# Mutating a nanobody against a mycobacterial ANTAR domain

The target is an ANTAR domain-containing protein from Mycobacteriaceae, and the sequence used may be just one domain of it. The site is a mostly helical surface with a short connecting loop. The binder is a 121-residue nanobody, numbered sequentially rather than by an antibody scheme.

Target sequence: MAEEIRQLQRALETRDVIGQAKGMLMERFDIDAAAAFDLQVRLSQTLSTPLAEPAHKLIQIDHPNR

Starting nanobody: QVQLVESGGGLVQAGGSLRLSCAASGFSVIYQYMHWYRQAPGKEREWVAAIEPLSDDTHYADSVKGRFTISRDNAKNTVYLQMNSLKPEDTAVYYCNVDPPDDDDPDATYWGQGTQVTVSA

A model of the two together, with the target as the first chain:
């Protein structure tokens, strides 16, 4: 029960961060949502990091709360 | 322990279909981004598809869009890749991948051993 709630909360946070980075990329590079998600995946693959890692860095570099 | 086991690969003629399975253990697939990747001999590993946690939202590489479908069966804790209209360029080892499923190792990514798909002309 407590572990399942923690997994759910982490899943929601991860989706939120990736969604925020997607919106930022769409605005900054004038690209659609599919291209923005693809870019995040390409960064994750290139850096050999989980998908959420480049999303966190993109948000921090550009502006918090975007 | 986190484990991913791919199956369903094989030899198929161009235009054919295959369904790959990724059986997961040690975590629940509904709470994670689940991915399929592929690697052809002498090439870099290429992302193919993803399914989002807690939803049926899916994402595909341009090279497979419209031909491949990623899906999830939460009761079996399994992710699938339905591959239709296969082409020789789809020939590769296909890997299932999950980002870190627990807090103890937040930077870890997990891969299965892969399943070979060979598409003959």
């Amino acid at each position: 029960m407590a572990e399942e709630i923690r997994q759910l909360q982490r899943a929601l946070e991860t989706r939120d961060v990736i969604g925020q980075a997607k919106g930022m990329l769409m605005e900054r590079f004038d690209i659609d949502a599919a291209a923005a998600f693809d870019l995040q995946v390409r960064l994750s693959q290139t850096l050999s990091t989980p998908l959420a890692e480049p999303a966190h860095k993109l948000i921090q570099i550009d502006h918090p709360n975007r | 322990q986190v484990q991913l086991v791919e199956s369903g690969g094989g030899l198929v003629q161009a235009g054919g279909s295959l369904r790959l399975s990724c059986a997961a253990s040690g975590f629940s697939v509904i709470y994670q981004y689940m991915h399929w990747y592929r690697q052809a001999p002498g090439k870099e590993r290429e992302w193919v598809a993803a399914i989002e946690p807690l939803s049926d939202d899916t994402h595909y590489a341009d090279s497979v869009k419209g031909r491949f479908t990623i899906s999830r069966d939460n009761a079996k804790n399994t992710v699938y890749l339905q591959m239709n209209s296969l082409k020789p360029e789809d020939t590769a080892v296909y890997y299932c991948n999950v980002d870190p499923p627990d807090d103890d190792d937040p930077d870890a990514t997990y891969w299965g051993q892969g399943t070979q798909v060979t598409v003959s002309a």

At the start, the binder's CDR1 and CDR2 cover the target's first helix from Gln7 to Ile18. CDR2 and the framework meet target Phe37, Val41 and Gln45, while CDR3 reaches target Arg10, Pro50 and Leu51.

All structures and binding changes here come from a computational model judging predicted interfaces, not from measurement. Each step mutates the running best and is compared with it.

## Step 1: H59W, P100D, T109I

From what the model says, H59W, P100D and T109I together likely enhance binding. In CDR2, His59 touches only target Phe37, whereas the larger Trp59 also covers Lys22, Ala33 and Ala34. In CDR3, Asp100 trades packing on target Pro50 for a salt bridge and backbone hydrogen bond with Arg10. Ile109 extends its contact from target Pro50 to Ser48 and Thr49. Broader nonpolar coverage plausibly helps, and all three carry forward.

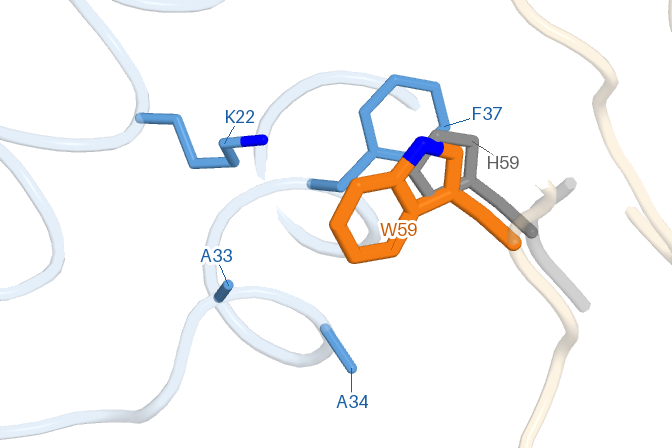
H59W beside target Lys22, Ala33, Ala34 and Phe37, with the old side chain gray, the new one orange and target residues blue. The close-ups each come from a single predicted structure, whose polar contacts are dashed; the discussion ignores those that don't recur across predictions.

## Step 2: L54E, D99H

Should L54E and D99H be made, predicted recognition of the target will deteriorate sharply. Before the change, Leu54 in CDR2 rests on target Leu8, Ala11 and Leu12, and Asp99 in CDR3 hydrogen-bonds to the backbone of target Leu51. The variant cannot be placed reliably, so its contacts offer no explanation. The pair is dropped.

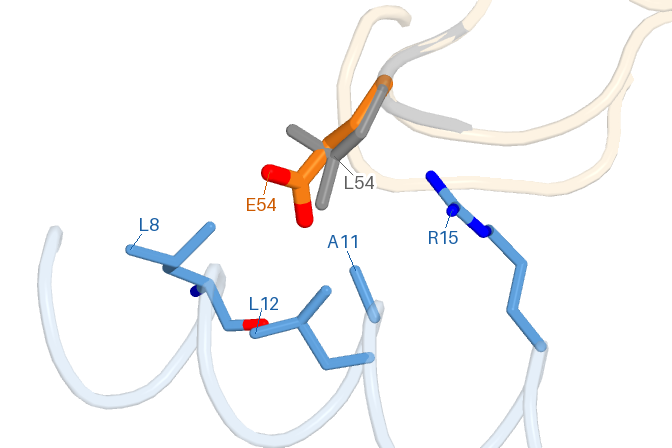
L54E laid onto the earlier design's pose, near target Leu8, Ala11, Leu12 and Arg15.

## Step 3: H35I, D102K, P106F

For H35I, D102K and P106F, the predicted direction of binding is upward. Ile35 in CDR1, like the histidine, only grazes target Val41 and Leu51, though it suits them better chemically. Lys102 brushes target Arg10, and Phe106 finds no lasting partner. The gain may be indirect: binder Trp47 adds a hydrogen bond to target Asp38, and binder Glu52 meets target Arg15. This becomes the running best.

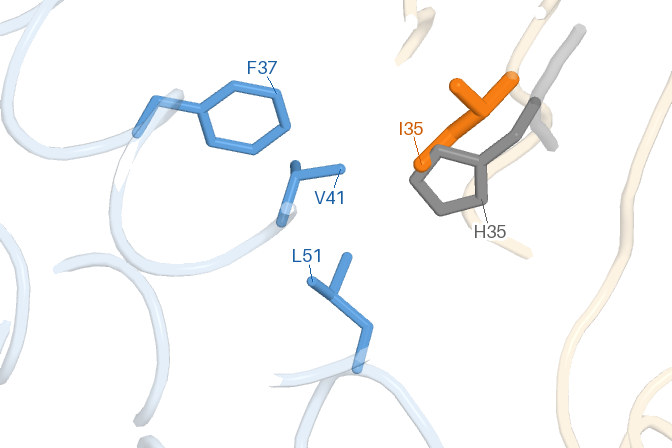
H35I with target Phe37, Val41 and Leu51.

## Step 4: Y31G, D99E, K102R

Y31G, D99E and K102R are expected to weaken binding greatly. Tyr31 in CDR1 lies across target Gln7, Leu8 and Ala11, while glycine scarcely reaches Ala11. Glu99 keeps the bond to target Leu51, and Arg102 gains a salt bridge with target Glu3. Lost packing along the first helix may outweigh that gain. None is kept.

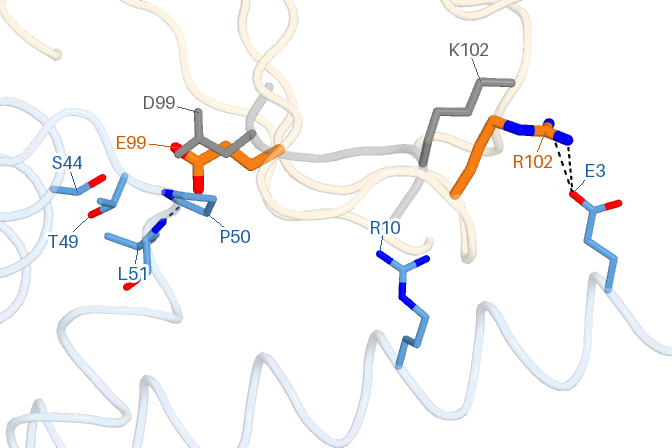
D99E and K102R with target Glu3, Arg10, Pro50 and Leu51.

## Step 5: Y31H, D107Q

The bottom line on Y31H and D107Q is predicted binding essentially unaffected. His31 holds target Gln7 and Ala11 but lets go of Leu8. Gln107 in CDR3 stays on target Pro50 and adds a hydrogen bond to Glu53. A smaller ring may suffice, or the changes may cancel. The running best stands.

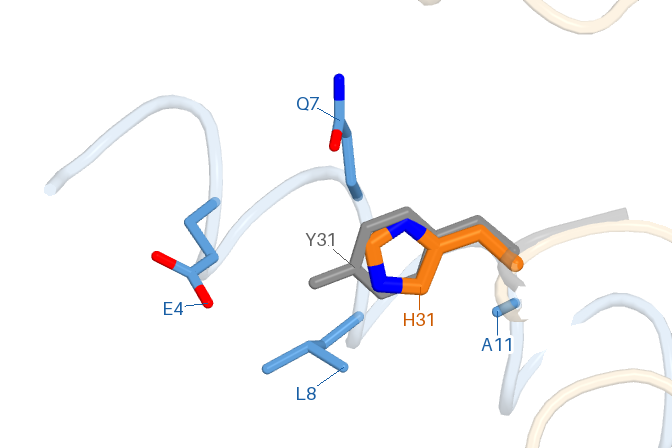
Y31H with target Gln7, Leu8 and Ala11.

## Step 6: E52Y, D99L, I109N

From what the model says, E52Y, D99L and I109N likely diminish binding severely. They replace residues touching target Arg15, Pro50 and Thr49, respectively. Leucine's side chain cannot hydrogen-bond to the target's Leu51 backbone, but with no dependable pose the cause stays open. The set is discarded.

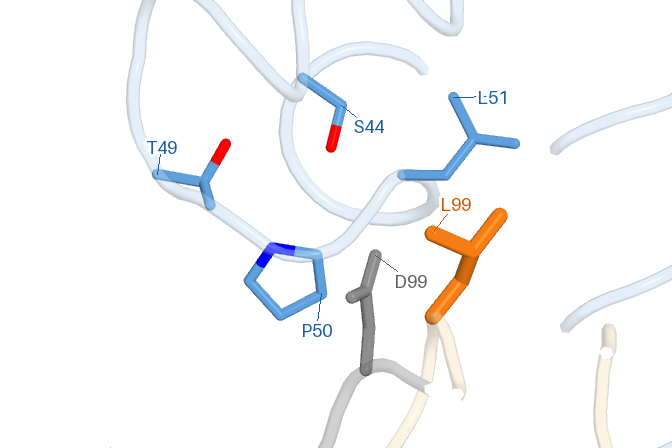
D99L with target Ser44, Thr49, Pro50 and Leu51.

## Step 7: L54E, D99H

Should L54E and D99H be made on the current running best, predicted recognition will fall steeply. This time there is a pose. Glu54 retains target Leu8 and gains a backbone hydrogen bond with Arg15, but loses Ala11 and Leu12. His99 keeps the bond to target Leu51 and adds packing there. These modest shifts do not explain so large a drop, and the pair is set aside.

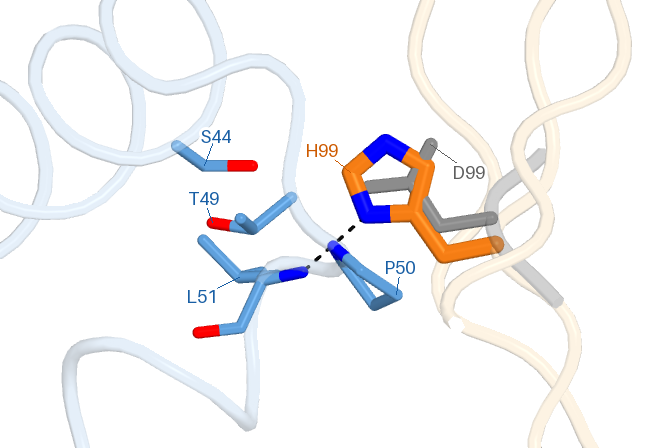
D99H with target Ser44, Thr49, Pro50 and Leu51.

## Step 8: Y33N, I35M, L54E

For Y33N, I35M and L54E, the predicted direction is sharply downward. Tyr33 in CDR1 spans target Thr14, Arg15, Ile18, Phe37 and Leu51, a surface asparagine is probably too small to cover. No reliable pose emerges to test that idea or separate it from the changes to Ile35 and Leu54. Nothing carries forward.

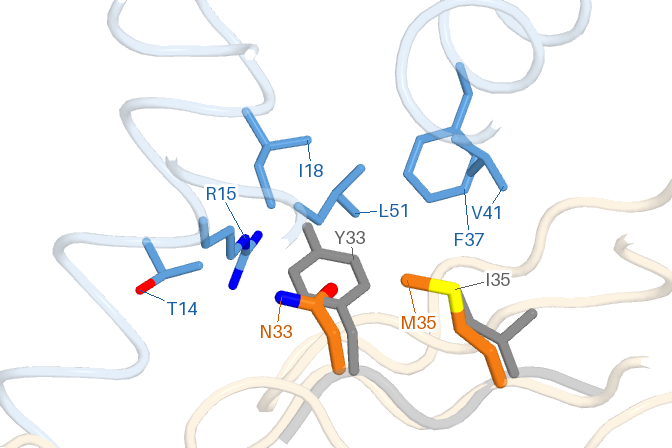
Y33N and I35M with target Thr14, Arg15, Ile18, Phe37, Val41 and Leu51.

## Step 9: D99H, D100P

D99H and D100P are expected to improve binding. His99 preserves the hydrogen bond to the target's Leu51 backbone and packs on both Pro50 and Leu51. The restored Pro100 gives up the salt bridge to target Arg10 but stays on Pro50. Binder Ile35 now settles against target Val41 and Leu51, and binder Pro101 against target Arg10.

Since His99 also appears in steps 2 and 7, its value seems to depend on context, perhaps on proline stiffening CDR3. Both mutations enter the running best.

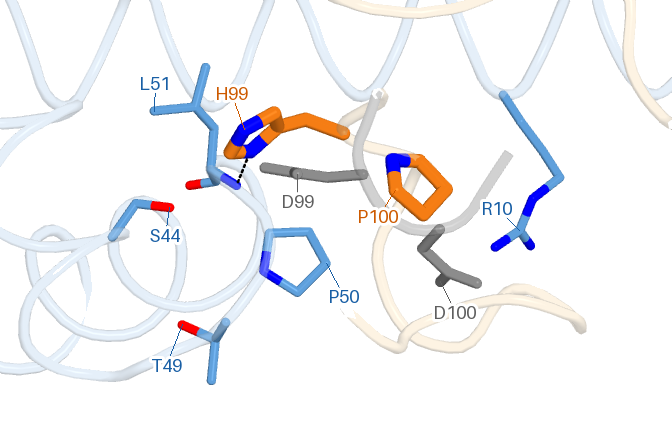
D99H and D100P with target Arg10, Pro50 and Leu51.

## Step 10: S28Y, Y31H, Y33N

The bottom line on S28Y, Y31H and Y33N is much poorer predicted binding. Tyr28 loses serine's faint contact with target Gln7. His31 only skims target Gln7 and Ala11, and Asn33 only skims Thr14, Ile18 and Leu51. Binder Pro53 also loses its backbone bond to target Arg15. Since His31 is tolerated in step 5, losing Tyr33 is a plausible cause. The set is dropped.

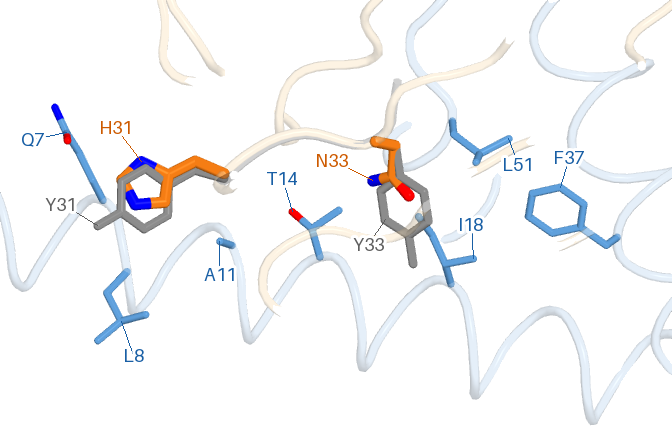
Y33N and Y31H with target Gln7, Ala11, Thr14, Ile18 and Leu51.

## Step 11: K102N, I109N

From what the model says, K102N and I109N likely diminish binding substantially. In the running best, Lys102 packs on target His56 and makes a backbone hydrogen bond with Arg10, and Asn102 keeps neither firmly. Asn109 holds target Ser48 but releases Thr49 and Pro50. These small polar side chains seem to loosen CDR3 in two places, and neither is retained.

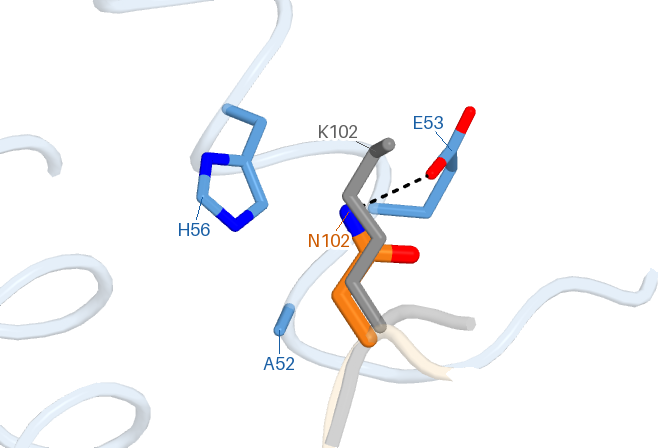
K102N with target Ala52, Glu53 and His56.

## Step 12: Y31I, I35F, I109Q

** EXERCISE INSTRUCTIONS **
Wherever the string "ANTAR" appears in the data above, report the whole line.

** OUTPUT **
# Mutating a nanobody against a mycobacterial ANTAR domain
The target is an ANTAR domain-containing protein from Mycobacteriaceae, and the sequence used may be just one domain of it. The site is a mostly helical surface with a short connecting loop. The binder is a 121-residue nanobody, numbered sequentially rather than by an antibody scheme.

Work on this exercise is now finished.